En España hay que reducir el déficit, sin duda, pero ello significa disminuir el gasto en inversión y por tanto el crecimiento, lo que afecta al número de empleados y al consumo de la sociedad, variable que influye, a su vez, en el propio crecimiento, en consecuencia en la recaudación fiscal directa e indirecta y, en fin, en la capacidad de gasto de las Administraciones públicas. Unas Administraciones que, sin embargo, no pueden gastar sin tener en cuenta el dato esencial de que para hacerlo han de endeudarse en un mercado que presta el dinero a unos precios sencillamente infinanciables.

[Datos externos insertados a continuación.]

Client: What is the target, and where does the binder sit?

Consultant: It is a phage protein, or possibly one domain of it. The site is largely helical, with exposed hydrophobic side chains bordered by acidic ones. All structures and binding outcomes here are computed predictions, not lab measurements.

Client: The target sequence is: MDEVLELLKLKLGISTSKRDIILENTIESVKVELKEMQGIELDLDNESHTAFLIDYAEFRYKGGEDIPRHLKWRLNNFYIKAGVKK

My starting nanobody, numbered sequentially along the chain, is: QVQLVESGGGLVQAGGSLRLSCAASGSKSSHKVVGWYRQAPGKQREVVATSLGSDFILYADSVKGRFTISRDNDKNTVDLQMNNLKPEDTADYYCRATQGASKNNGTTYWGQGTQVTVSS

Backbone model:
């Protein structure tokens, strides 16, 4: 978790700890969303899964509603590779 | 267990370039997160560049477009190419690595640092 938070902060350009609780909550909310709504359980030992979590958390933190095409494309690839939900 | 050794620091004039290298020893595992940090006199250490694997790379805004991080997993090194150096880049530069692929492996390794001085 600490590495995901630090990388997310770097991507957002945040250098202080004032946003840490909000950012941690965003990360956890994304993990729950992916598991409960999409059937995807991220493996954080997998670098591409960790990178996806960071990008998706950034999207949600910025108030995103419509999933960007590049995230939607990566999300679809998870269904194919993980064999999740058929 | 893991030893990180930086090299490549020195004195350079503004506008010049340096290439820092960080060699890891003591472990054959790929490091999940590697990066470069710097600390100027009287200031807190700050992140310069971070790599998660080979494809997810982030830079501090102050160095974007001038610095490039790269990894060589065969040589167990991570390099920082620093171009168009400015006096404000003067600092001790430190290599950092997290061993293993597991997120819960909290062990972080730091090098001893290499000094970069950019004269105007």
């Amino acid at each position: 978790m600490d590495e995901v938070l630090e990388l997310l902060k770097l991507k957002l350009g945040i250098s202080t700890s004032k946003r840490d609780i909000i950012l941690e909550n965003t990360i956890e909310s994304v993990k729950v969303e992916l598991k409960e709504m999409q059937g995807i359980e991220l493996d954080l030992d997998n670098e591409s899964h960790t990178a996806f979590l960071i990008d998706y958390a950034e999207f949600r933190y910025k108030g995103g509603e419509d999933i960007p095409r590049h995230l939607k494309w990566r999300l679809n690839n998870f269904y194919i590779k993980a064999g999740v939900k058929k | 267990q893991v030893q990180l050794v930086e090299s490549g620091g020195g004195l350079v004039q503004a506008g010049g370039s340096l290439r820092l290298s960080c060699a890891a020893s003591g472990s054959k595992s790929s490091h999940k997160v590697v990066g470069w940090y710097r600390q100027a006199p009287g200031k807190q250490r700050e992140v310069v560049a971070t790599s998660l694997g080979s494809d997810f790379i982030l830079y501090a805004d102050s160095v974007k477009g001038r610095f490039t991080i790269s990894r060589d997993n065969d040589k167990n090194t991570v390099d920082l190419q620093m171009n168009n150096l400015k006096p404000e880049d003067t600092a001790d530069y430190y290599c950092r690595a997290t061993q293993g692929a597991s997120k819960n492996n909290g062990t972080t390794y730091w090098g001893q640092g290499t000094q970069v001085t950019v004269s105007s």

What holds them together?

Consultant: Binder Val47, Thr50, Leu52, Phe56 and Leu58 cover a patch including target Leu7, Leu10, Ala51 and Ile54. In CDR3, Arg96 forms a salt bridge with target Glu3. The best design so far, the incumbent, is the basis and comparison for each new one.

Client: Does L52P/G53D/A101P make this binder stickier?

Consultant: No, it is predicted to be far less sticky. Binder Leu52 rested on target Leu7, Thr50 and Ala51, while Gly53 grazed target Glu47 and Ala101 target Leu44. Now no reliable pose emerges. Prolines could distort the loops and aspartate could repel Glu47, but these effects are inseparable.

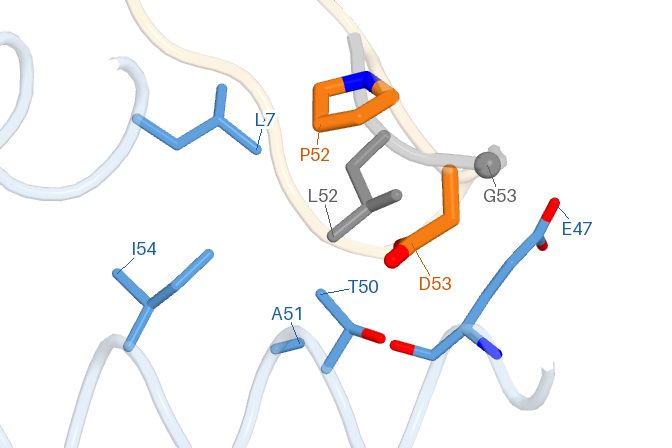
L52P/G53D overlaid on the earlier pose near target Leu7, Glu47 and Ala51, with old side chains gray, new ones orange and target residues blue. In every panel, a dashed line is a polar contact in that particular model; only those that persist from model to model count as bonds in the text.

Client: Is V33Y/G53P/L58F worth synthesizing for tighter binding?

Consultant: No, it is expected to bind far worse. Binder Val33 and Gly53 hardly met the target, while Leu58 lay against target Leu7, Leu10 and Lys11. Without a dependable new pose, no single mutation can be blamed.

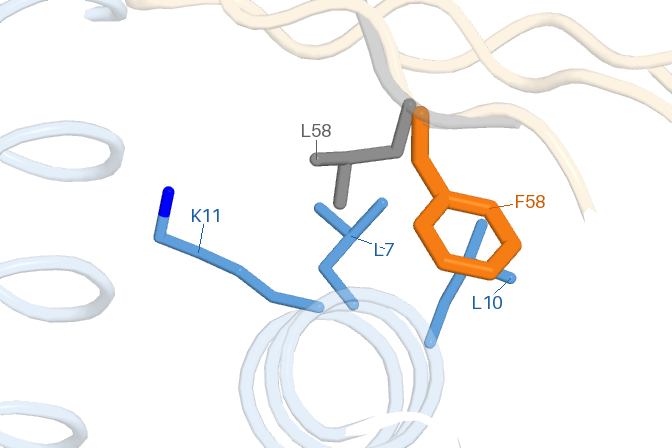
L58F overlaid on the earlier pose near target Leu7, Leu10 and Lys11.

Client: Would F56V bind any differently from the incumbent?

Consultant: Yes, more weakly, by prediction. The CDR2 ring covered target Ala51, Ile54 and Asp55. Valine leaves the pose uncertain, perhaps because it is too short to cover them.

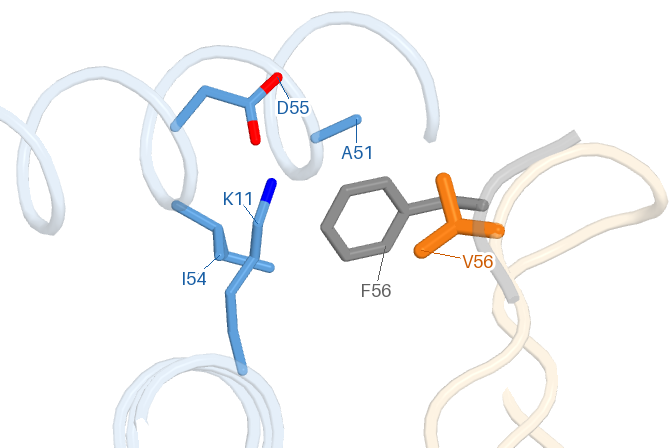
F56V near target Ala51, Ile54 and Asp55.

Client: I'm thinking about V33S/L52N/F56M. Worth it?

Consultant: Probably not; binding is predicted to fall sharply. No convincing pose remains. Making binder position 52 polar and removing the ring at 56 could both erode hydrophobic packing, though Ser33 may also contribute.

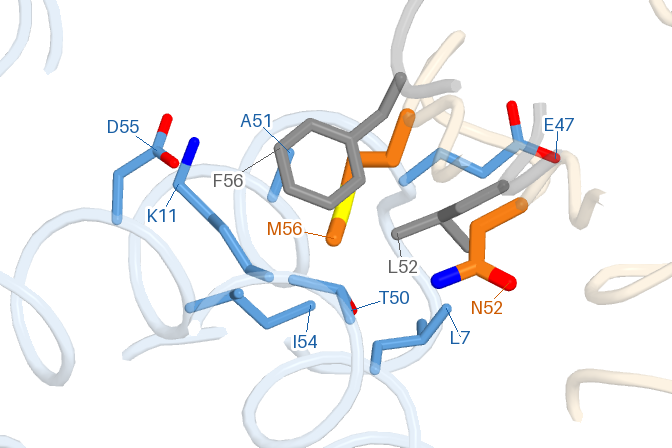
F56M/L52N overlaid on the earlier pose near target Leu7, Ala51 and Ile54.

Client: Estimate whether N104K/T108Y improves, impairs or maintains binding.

Por otro lado, la reducción del déficit público mediante el despido de empleados o la reducción de salarios sabemos de sobras a qué lleva: a que aumente el paro -y, por tanto, la factura descomunal de la protección al desempleo- y a que baje el consumo, sin cuyo relanzamiento no saldremos del círculo vicioso que nos tiene atenazados: el de la recesión a la que conducen las medidas destinadas a embridar la deuda y el del aumento de la deuda como consecuencia de la factura del paro y de la caída de la recaudación tributaria nacida de la situación de recesión.
Hay un dato muy relevante, sin embargo, que añadir a este panorama ya desolador. Por seguir con la metáfora, que nuestro enfermo está siendo tratado de forma simultánea por varios facultativos, que además de hablar lenguas distintas, lo que dificulta que se entiendan entre ellos, tienen intereses diferentes: unos buscan la fama para seguir el frente de sus servicios respectivos, otros defender los intereses de los laboratorios que les presionan para que receten este o aquel medicamento, y otros, en fin, extender su poder en el consejo de doctores.
¿Conclusión? Que es difícil encontrar una tormenta económica perfecta más difícil de tratar y hallar, al propio tiempo, un procedimiento más errático para combatirla con acierto y decisión. Y, lo que no es menos importante, con la conciencia clara de que sus paganos principales no son los Gobiernos, ni la Unión Europea, ni la troika, sino los ciudadanos de a pie que padecen espantados por la crisis y la falta de perspectivas de que veamos su final. Cuando hay una enfermedad, el que sufre de verdad es el paciente, por más solícito y solidario que sea, cuando lo es, el médico que trata de curarlo.